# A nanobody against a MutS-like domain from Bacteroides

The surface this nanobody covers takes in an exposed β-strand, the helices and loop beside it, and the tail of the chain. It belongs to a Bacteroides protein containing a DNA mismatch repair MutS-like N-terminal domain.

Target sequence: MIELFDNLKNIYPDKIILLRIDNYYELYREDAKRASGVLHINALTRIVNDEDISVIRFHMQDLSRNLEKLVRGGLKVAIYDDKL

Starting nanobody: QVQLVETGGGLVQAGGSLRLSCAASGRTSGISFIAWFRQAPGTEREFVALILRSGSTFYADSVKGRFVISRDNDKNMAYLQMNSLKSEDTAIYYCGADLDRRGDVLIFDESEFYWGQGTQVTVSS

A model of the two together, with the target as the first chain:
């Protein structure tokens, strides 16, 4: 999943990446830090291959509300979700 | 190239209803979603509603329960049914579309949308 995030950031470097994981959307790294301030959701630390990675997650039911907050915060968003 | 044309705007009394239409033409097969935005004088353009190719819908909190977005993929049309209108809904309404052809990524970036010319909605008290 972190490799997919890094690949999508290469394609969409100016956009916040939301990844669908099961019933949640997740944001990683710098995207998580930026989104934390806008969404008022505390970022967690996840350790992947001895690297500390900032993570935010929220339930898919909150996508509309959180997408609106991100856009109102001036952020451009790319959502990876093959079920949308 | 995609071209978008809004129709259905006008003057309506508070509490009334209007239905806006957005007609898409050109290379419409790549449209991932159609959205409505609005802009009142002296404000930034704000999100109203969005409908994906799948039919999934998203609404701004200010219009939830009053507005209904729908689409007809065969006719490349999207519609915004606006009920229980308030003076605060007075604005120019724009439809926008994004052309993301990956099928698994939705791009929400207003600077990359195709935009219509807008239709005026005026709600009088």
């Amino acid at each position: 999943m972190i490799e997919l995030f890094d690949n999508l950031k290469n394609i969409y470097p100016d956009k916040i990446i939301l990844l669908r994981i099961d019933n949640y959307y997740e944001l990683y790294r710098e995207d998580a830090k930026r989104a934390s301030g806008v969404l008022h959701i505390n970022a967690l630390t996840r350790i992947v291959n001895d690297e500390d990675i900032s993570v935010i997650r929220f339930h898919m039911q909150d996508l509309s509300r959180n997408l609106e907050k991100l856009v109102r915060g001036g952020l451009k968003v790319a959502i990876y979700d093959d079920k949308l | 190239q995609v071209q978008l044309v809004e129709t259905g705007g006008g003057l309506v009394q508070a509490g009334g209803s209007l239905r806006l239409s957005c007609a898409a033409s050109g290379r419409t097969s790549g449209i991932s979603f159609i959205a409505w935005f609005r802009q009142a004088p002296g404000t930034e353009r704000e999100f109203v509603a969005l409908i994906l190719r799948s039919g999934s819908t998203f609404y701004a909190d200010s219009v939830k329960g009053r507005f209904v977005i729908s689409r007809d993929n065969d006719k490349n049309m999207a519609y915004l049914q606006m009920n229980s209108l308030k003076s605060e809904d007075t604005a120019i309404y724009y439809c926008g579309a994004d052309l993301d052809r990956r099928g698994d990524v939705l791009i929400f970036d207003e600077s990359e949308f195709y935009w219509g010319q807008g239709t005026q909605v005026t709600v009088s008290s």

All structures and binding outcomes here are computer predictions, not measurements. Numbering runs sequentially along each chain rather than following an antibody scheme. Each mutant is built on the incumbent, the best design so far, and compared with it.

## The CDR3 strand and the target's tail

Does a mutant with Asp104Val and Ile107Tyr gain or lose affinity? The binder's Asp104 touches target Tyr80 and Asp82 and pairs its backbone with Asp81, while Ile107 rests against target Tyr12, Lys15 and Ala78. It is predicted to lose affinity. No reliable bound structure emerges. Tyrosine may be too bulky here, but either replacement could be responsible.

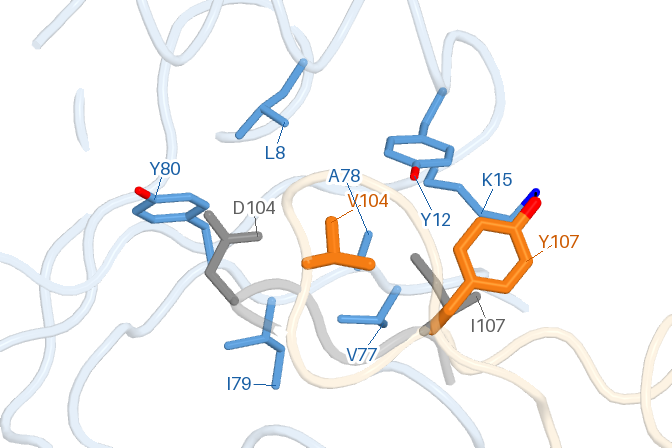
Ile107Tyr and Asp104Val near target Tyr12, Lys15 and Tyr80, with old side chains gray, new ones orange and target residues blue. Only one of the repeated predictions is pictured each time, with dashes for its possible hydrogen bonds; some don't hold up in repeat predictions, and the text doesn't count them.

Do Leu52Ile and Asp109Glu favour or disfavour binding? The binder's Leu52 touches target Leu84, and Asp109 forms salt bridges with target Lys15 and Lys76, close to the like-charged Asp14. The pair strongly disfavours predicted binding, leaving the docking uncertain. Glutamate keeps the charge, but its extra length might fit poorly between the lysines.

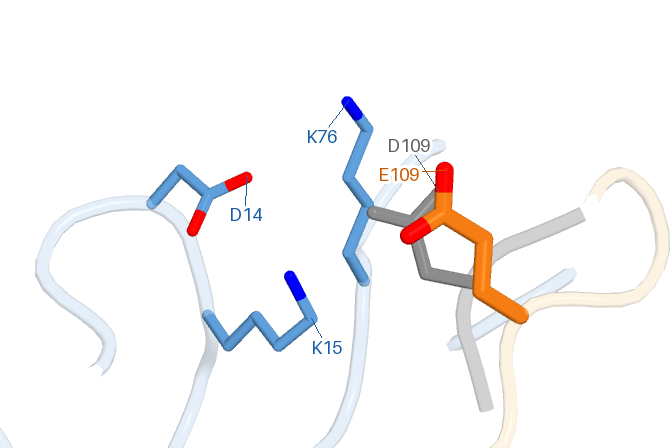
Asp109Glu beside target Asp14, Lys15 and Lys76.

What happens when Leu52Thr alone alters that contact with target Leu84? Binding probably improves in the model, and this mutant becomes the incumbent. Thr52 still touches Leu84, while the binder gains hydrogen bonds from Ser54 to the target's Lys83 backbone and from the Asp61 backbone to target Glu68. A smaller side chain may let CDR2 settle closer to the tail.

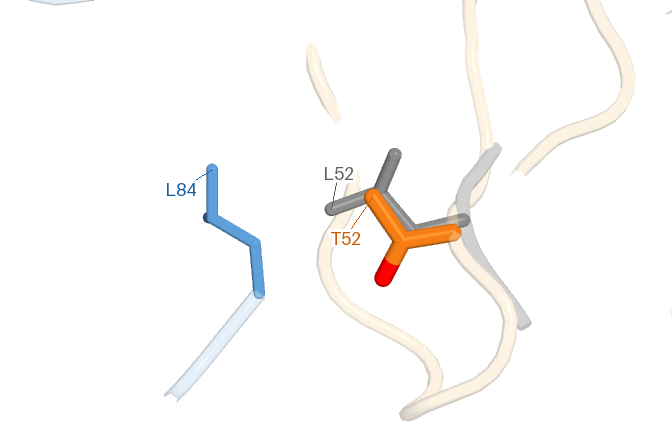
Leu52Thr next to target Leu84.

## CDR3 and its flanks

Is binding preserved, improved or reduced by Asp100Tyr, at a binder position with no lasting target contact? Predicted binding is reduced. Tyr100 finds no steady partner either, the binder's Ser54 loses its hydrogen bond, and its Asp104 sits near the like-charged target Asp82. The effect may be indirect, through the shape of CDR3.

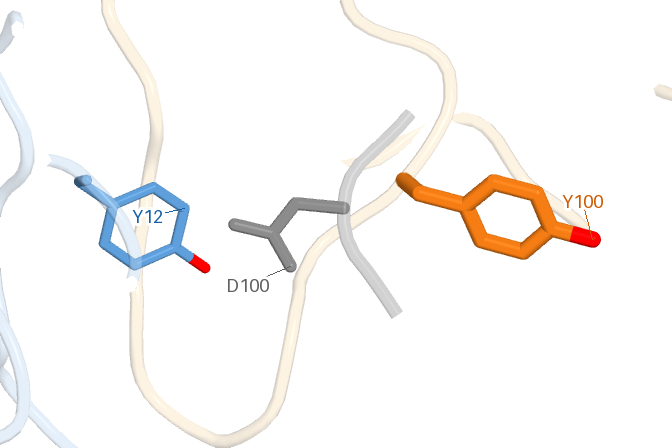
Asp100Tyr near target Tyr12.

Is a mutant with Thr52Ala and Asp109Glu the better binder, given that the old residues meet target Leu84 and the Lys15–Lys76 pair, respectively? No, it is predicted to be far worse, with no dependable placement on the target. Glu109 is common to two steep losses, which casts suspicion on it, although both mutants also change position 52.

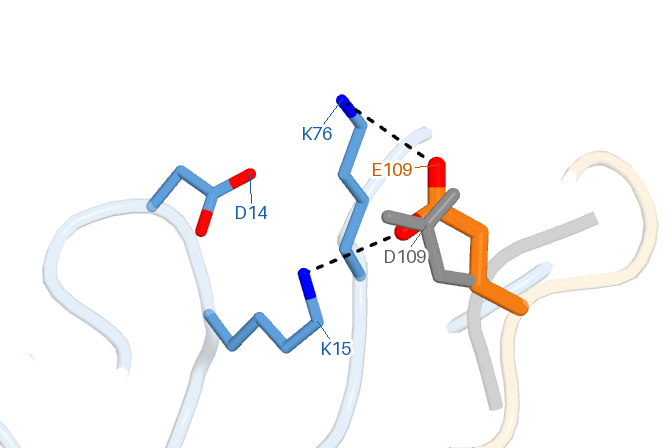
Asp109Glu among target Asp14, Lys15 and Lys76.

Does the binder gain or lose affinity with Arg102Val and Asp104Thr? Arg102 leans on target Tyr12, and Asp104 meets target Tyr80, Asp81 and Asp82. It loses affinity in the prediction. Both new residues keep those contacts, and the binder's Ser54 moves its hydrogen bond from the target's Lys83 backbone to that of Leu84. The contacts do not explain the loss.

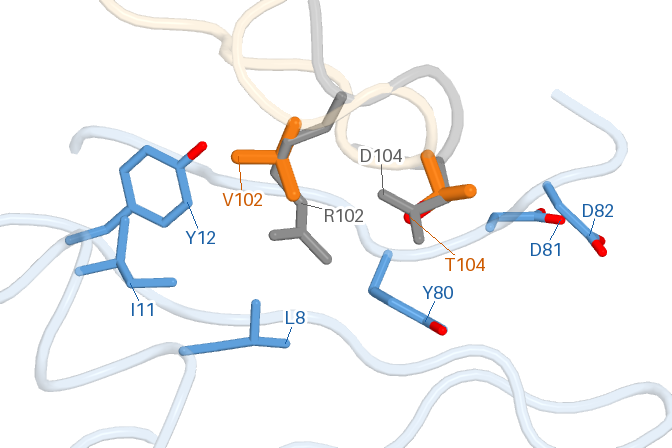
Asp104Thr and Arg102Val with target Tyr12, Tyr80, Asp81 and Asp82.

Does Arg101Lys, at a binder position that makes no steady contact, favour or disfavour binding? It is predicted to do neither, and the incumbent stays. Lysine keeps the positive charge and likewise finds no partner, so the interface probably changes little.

# # # #

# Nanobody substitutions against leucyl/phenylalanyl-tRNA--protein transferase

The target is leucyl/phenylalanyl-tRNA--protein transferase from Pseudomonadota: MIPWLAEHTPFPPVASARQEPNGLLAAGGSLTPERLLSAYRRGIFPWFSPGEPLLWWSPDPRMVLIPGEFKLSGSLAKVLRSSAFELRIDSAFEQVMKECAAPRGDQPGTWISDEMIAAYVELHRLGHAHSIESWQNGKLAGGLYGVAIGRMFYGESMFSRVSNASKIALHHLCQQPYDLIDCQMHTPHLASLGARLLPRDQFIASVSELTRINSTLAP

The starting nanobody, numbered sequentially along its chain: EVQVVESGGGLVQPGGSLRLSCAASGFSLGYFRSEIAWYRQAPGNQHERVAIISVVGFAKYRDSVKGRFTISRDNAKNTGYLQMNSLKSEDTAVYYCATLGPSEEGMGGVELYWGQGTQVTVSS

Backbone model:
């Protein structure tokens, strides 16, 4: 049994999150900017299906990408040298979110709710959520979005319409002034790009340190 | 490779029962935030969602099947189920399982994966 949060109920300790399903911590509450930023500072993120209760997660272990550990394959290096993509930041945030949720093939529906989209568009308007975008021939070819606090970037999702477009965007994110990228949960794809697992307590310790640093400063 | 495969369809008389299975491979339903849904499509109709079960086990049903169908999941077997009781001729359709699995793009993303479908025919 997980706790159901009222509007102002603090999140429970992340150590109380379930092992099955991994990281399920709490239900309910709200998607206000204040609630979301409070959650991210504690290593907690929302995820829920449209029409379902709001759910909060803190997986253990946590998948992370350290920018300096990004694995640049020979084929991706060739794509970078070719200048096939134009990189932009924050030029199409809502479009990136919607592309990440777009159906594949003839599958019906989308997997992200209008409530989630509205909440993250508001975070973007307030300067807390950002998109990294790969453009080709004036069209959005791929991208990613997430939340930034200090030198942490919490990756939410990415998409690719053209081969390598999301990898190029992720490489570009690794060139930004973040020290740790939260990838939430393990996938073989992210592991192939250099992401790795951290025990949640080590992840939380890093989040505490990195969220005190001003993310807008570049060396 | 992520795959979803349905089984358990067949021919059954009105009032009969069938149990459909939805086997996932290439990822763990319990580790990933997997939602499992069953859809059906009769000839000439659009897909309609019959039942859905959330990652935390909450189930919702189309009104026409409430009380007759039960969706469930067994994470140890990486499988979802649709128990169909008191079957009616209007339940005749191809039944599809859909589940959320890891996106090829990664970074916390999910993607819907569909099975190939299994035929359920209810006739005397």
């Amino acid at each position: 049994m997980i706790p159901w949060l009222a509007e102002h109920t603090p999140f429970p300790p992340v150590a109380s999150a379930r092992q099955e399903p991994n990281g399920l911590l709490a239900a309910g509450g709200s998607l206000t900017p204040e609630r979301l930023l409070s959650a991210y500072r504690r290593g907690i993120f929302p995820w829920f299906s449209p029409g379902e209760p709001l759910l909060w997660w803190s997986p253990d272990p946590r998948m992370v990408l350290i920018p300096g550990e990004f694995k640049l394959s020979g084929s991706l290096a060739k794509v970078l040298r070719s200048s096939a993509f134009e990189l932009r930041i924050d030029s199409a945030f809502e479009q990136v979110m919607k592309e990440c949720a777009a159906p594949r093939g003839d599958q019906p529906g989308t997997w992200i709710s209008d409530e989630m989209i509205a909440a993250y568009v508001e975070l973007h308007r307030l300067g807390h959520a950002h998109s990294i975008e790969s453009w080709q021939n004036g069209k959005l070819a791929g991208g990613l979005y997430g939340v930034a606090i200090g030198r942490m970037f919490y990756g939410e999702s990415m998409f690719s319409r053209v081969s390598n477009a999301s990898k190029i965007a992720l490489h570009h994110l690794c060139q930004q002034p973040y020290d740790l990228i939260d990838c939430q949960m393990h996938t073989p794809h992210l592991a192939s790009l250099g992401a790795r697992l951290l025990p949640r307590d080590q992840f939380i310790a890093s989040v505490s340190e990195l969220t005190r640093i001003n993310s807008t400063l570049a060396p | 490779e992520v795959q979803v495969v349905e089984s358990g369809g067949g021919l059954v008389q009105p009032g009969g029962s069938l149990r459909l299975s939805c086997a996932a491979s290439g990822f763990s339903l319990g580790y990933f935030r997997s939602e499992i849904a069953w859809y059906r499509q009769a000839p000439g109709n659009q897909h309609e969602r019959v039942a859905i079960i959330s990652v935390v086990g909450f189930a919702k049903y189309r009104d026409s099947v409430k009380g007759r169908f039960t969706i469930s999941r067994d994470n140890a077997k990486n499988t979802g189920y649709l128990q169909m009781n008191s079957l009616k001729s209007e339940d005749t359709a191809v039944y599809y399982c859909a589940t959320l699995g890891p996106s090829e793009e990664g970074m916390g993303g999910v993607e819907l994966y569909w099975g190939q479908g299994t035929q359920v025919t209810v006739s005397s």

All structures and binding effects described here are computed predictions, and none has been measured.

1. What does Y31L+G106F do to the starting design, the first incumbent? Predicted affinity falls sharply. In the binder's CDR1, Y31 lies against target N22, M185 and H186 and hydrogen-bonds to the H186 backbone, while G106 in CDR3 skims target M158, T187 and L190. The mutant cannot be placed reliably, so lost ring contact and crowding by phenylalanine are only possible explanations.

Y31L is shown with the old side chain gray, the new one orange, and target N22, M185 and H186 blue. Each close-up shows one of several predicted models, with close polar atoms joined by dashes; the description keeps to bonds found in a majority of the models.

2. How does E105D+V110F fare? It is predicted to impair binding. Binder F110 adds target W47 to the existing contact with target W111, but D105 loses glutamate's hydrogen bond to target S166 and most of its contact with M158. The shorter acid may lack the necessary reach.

# # # #

Look over the listing above and copy each line that contains "domain".

# A nanobody against a MutS-like domain from Bacteroides
The surface this nanobody covers takes in an exposed β-strand, the helices and loop beside it, and the tail of the chain. It belongs to a Bacteroides protein containing a DNA mismatch repair MutS-like N-terminal domain.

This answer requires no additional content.